Transfer pricing is a technique used by multinational companies to avoid tax liabilities in countries they regard as having high levels of taxation. The articles below from the Guardian give the results of an investigation by Guardian journalists into the elaborate structures that have been created by multinational companies in the banana industry to funnel their profits through tax havens like the Cayman Islands, Bermuda and the British Virgin Islands. In some cases they have paid an effective tax rate as low as 8% when the tax rate in their home country is 35%.
Revealed: how multinational companies avoid the taxman Guardian (6/11/07)
Bananas to UK via the Channel islands? It pays for tax reasons Guardian (6/11/07)

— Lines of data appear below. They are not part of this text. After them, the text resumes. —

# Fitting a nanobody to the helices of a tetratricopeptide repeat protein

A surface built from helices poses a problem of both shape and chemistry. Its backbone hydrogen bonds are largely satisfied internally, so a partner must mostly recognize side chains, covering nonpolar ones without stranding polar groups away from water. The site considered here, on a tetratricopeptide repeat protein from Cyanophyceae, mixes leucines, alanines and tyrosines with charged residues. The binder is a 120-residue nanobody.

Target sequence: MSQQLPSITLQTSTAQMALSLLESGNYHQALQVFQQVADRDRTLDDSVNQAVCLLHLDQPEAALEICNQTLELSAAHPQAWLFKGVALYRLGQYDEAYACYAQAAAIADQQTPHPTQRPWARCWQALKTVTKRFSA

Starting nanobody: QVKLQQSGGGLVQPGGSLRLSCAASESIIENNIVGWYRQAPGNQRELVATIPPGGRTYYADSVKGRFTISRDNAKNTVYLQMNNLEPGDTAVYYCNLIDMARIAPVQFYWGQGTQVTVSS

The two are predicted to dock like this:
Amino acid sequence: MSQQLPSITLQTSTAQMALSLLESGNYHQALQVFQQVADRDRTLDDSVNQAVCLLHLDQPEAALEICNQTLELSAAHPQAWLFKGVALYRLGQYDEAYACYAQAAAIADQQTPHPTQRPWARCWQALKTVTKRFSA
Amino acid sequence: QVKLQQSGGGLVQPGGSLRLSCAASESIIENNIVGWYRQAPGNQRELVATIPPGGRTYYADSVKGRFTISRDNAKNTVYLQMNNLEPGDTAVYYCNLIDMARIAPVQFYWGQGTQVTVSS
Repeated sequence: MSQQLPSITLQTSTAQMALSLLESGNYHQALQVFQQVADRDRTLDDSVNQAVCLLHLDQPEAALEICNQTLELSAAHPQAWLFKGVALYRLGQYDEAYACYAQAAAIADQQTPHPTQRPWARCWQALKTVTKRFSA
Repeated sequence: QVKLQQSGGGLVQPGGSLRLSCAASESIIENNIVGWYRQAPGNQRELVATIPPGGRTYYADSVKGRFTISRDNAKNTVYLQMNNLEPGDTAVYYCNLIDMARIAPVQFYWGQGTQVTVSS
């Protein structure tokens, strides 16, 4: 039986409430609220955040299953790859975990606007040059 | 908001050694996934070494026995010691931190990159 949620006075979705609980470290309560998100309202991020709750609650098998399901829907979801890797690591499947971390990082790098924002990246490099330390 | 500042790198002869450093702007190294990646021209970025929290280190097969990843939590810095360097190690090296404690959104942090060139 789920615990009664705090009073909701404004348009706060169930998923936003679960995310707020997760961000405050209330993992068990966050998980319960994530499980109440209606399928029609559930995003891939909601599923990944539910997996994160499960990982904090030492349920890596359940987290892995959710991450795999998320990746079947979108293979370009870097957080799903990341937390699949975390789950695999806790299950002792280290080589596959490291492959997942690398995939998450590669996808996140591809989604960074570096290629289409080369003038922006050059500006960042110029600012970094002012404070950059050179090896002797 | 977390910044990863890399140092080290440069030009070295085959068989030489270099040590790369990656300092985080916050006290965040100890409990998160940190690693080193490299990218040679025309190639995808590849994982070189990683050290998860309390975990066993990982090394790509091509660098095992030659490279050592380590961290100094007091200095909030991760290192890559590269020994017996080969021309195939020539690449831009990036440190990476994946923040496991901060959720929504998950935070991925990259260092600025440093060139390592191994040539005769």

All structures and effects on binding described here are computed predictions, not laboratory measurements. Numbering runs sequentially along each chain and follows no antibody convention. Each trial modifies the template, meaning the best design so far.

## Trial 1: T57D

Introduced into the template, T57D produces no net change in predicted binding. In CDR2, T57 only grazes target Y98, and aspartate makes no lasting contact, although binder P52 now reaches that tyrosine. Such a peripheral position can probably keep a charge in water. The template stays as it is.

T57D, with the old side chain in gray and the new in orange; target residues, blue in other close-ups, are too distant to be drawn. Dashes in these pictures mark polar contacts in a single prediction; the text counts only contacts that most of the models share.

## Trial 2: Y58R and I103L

‘I get up at 4am, work to 6-7pm – it doesn’t feel like a life’ Guardian (6/11/07)
Questions
1. |
Define the term ‘transfer pricing’. |
2. |
Explain how multinational banana companies use transfer pricing to reduce their tax liabilities. |
3. |
“The trend in the last 30 years has been to shift the burden of tax away from companies on to the consumer and labour. Capital is increasingly going untaxed.” Discuss the advantages and disadvantages of this shift in the method of taxation. |
In the Guardian article linked to below, Ashley Seager argues that the only way to reduce the extent of social exclusion is to tax the main asset of a large proportion of the population; their house. He argues that the massive increases in land values that have taken place with rising house prices have increased divisions in society and that a land tax is required to address this. It may be interesting to consider this issue along with News Item 4 about global wealth distribution.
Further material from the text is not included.